*DATA FOR REVIEW*
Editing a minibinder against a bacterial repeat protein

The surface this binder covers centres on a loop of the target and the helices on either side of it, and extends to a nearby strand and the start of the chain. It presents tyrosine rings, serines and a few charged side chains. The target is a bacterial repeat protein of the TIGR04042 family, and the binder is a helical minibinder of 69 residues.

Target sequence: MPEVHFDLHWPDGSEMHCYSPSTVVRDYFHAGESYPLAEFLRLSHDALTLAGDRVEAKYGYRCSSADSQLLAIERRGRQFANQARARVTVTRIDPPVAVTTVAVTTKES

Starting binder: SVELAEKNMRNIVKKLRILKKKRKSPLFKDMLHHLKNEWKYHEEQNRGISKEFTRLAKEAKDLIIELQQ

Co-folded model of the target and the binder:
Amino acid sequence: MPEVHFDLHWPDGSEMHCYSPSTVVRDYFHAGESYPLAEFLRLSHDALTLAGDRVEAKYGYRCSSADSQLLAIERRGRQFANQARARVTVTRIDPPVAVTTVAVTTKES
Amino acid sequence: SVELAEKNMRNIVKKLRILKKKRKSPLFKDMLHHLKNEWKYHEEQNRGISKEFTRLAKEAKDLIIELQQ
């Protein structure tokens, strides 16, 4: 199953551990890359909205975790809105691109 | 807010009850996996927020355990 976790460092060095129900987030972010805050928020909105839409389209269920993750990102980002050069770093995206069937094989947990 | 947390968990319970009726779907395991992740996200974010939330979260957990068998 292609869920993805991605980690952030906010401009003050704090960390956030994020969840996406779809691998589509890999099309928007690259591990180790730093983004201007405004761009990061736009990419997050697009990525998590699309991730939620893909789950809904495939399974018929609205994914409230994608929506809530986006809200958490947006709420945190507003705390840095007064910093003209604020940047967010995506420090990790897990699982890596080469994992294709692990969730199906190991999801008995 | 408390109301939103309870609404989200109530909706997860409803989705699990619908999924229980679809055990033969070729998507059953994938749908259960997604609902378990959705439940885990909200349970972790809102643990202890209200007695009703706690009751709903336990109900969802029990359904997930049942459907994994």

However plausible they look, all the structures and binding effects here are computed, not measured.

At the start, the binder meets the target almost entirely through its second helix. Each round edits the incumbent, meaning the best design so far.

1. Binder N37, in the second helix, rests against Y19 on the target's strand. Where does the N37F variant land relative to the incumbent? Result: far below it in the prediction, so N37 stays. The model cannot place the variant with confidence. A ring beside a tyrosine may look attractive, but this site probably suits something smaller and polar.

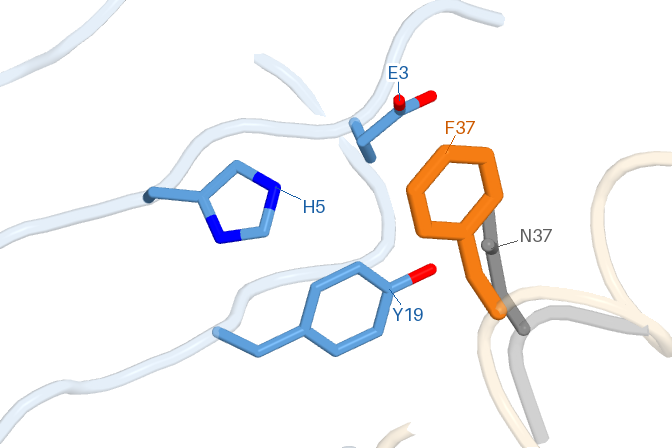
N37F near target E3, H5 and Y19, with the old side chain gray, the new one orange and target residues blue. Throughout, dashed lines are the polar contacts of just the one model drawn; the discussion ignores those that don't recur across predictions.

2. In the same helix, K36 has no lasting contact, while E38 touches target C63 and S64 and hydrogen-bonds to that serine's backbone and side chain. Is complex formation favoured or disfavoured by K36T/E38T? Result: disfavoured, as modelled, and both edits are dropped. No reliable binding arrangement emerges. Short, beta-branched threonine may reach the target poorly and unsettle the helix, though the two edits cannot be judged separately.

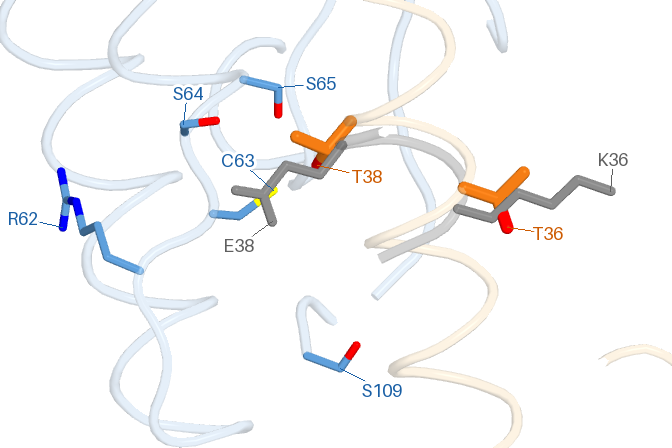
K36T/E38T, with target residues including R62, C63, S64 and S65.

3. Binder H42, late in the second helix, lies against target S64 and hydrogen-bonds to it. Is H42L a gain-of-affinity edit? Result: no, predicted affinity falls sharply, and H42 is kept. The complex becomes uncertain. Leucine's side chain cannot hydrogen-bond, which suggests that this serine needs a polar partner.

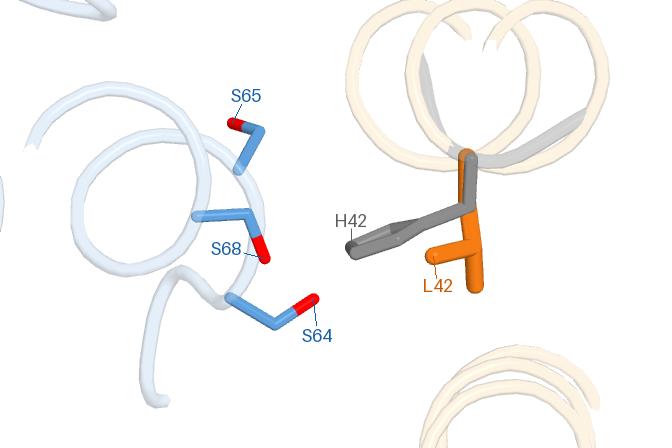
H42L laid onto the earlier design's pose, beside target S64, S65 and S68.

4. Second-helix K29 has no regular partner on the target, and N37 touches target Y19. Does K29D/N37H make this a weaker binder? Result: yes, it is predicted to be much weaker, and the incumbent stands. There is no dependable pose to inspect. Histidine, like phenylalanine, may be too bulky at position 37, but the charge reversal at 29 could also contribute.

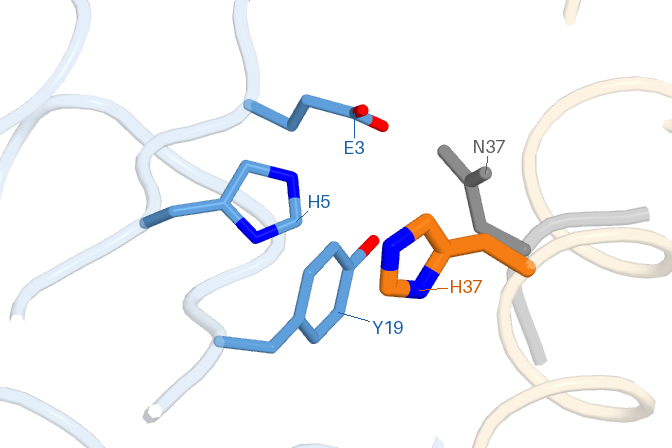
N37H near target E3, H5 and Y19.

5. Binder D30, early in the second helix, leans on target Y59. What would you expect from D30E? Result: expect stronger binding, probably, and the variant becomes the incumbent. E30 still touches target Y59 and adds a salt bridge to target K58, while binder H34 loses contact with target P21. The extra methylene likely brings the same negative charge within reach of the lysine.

*YOUR INSTRUCTIONS*
Across the listing above, count the lines that contain the string "probably" and report the figure alone.

*OUTPUT OF THE EXERCISE*
2